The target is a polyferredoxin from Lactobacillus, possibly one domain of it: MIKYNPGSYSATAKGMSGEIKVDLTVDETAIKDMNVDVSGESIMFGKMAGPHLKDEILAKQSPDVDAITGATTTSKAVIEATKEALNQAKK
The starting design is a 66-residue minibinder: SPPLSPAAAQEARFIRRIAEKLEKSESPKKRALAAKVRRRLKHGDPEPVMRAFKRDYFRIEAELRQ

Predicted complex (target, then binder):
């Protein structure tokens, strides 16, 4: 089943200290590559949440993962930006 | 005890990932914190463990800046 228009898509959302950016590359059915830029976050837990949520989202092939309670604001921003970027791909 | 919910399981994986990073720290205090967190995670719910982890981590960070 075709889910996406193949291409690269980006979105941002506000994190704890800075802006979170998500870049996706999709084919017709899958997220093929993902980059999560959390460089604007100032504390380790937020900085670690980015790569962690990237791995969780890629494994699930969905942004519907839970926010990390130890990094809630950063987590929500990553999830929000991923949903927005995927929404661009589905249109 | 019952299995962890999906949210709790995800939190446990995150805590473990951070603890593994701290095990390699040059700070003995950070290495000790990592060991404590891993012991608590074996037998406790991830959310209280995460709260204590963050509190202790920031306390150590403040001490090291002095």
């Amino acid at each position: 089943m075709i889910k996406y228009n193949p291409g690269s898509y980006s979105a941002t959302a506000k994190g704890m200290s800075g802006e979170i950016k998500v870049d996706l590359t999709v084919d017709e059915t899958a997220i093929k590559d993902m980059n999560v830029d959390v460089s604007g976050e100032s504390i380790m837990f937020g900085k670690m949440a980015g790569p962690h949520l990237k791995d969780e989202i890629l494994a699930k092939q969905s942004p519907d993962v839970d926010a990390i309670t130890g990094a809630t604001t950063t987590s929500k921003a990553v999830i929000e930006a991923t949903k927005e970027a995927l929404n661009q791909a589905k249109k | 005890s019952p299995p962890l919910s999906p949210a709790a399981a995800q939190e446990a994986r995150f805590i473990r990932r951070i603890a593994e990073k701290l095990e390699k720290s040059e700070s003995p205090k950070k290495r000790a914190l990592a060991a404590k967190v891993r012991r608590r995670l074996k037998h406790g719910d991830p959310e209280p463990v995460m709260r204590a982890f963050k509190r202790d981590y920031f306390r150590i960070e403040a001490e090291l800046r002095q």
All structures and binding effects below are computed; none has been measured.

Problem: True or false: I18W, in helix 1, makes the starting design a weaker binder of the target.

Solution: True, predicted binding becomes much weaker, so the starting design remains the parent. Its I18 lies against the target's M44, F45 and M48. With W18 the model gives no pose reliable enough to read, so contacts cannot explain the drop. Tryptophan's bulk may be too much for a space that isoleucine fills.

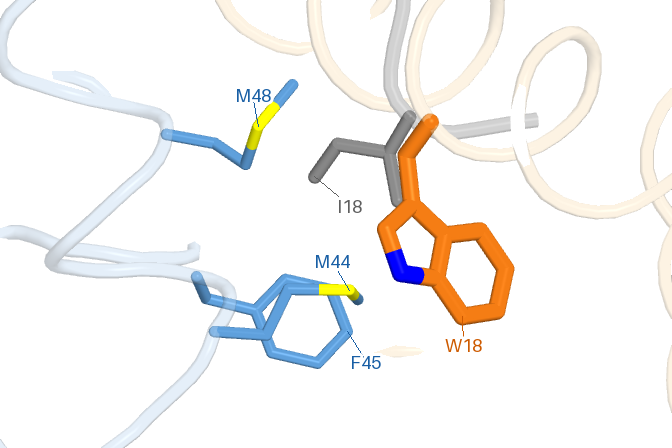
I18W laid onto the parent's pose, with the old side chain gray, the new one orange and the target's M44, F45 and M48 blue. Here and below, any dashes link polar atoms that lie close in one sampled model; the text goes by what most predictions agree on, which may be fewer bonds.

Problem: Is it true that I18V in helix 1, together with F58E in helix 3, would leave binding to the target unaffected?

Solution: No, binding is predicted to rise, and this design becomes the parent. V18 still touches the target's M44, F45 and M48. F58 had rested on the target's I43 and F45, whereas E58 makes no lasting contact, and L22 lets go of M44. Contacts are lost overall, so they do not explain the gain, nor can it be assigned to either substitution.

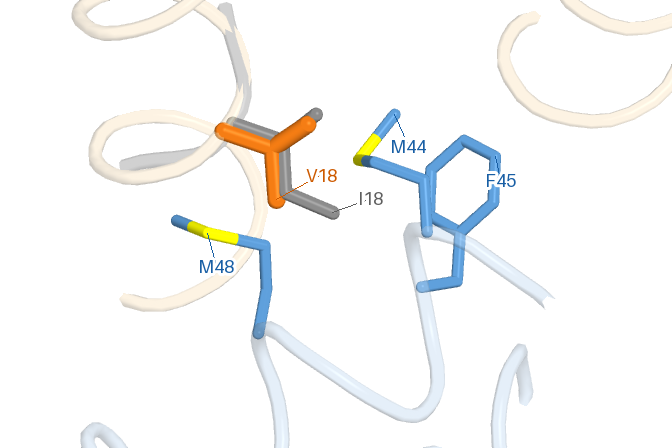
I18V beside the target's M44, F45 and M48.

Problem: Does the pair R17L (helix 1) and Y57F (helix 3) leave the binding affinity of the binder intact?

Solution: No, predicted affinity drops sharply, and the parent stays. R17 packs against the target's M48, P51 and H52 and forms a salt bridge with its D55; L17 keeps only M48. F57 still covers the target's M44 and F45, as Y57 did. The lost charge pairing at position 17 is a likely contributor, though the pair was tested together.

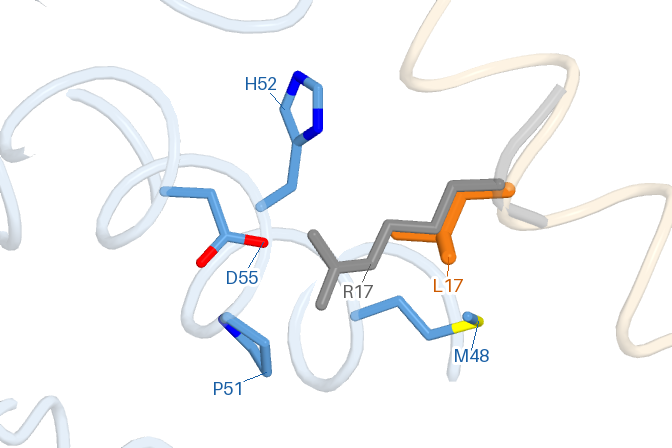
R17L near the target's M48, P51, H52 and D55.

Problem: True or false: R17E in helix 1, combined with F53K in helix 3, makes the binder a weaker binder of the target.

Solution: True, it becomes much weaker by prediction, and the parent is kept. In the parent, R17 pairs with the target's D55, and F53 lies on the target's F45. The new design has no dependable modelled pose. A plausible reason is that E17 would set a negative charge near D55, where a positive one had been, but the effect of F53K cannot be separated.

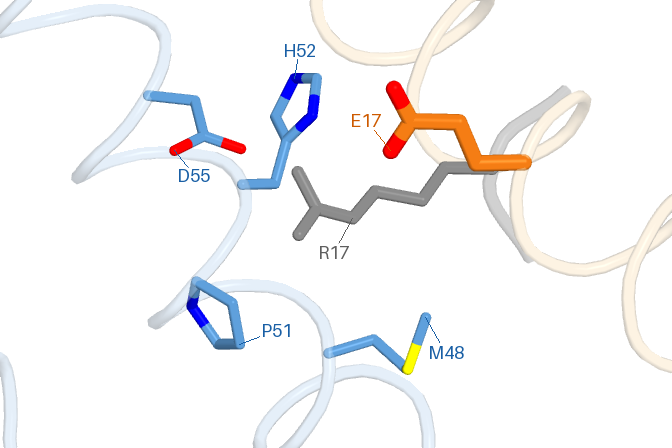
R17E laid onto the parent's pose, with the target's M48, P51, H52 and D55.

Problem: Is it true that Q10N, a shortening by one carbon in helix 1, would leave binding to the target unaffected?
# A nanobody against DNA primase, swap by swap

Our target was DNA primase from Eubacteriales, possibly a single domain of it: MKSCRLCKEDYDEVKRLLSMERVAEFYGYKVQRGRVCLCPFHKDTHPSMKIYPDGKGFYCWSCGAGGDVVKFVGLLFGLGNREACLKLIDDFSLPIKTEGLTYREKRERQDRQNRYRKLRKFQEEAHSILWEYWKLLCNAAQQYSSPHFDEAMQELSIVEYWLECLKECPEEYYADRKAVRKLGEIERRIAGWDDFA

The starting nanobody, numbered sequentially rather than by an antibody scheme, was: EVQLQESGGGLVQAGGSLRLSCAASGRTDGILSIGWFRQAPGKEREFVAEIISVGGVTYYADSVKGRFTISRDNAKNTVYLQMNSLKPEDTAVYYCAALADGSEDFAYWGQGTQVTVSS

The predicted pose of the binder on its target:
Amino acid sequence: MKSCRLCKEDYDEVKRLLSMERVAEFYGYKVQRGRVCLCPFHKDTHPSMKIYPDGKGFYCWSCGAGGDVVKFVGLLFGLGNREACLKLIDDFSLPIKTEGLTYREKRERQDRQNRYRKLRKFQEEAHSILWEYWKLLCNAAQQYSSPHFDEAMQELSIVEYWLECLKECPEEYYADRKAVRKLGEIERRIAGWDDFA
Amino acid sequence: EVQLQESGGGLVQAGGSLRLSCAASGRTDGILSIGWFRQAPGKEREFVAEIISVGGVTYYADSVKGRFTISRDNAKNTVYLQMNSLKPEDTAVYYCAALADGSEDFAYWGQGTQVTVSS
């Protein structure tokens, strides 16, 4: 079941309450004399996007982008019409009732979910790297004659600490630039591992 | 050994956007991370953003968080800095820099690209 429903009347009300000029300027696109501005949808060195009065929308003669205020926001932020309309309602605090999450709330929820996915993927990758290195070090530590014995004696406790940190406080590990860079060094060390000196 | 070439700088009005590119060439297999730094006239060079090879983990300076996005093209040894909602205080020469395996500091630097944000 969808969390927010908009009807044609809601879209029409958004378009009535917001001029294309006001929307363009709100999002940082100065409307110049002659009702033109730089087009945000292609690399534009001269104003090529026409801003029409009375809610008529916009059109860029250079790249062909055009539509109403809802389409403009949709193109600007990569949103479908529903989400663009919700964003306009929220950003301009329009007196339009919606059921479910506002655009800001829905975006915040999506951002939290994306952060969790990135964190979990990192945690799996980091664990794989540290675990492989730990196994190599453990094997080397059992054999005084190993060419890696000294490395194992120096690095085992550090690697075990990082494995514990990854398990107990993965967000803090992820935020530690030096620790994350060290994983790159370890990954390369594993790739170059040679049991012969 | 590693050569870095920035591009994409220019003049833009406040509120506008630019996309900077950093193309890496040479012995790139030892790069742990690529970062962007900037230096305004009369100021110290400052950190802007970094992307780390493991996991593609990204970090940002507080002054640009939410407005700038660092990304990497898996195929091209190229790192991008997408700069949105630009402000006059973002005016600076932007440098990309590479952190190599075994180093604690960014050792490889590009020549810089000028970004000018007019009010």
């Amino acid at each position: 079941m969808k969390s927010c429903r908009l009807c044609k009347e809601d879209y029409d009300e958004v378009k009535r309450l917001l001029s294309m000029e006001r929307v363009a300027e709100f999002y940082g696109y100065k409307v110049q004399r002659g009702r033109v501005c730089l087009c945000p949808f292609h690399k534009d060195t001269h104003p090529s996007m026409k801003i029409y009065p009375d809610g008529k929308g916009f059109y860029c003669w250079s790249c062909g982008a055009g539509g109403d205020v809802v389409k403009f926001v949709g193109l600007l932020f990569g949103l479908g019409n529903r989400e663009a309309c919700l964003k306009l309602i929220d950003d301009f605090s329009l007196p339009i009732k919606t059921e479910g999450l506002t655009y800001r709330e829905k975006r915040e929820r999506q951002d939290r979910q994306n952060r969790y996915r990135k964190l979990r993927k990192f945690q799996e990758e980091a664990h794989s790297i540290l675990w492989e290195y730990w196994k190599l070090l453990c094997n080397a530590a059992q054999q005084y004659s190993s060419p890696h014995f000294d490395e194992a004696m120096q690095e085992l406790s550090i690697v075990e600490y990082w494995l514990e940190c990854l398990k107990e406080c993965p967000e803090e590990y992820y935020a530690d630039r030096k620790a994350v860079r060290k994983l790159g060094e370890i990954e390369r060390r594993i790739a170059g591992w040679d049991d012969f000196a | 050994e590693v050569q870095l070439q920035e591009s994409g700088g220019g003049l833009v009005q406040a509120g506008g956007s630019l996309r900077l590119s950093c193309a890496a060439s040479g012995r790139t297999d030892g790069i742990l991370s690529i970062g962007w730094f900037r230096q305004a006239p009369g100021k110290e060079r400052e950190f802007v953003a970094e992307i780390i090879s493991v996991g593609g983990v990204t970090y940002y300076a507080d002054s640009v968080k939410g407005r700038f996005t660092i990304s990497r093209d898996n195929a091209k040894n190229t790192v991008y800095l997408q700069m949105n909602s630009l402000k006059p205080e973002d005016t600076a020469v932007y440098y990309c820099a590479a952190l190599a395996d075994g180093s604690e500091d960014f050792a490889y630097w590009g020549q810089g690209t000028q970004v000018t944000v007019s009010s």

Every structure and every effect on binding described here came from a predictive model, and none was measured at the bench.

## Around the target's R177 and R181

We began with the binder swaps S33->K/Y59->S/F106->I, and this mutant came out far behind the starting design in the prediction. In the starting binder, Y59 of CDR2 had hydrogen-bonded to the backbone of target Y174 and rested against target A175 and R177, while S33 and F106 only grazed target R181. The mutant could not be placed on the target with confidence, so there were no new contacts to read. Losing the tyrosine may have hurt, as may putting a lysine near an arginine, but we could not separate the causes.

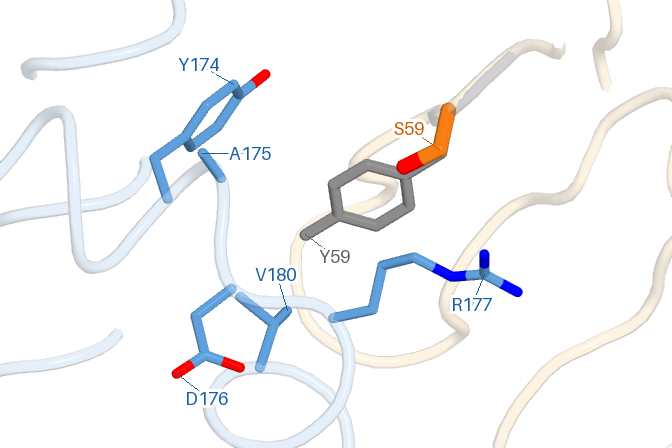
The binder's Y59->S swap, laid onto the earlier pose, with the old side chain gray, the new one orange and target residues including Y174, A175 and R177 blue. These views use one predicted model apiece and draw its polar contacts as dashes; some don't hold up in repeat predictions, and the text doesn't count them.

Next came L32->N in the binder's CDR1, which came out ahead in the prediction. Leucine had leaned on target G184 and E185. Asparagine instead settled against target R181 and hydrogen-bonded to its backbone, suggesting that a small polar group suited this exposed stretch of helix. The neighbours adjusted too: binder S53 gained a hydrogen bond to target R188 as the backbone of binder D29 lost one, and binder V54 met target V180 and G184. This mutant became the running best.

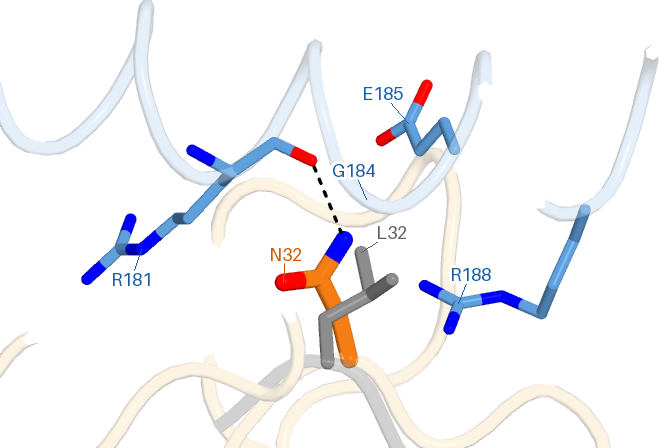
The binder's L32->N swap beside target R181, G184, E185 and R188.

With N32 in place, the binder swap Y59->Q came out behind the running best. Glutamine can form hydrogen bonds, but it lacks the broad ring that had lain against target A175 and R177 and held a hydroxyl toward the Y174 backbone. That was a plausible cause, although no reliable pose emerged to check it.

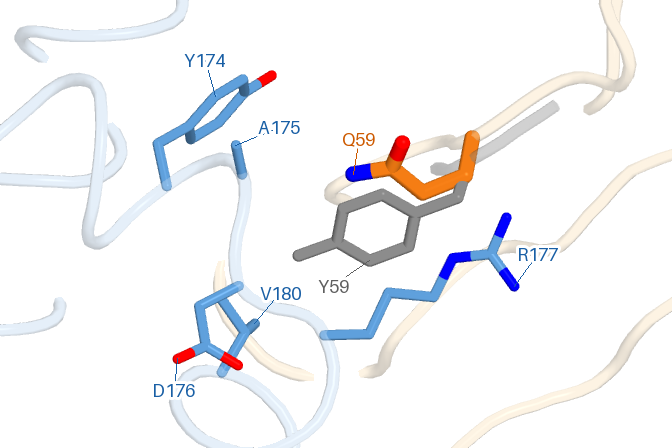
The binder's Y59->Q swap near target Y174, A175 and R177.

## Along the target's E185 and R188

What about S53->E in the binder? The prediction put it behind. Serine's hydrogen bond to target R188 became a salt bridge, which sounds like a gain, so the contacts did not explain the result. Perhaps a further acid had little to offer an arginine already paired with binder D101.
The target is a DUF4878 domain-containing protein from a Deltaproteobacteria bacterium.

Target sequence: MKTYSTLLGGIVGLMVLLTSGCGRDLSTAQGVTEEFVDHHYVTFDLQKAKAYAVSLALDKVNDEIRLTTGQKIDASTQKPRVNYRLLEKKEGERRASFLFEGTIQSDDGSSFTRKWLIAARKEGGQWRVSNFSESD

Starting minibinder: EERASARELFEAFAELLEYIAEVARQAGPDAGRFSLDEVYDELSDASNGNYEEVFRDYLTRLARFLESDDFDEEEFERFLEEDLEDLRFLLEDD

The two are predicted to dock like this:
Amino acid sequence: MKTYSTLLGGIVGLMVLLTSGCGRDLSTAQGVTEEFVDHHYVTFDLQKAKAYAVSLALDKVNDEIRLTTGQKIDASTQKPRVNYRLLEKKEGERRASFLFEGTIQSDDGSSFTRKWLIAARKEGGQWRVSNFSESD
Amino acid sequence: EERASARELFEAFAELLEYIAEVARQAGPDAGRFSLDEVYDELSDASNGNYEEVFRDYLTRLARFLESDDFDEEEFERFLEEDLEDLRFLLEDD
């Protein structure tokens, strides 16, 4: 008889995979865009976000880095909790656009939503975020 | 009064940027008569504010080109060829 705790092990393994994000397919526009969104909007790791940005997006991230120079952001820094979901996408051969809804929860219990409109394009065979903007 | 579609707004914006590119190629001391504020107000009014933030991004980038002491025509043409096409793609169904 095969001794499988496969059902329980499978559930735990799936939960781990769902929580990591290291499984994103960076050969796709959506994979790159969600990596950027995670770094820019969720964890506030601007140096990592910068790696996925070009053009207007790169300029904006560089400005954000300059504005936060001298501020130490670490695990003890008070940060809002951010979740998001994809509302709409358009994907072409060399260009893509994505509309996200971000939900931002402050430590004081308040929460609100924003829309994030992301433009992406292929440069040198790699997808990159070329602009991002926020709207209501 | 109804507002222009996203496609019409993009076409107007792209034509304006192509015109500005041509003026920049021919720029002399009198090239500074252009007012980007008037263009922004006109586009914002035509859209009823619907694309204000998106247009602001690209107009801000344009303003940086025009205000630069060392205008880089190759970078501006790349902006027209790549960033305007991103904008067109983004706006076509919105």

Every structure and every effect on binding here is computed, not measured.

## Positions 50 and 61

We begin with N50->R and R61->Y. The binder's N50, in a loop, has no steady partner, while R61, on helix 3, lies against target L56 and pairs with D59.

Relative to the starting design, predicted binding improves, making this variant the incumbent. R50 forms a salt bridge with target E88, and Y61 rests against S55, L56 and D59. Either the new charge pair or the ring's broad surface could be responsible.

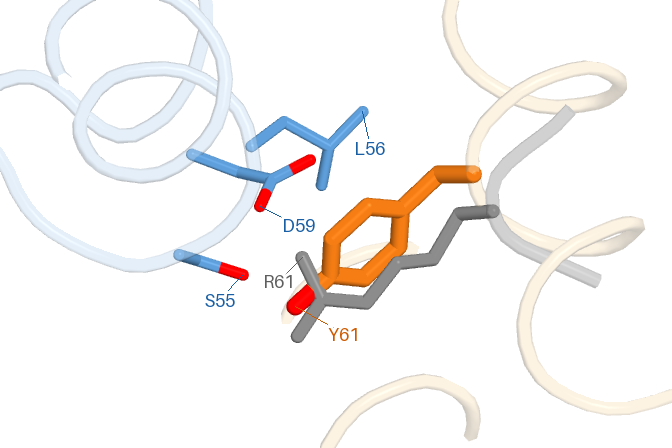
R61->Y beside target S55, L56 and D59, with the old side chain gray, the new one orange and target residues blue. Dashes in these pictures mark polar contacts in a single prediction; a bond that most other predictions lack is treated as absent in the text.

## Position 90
_ _ _ _ _ _ _
▶ [About this exercise] Copy each line from the records above that includes the string "nanobody".

▶ [Output for this exercise]
# A nanobody against DNA primase, swap by swap
The starting nanobody, numbered sequentially rather than by an antibody scheme, was: EVQLQESGGGLVQAGGSLRLSCAASGRTDGILSIGWFRQAPGKEREFVAEIISVGGVTYYADSVKGRFTISRDNAKNTVYLQMNSLKPEDTAVYYCAALADGSEDFAYWGQGTQVTVSS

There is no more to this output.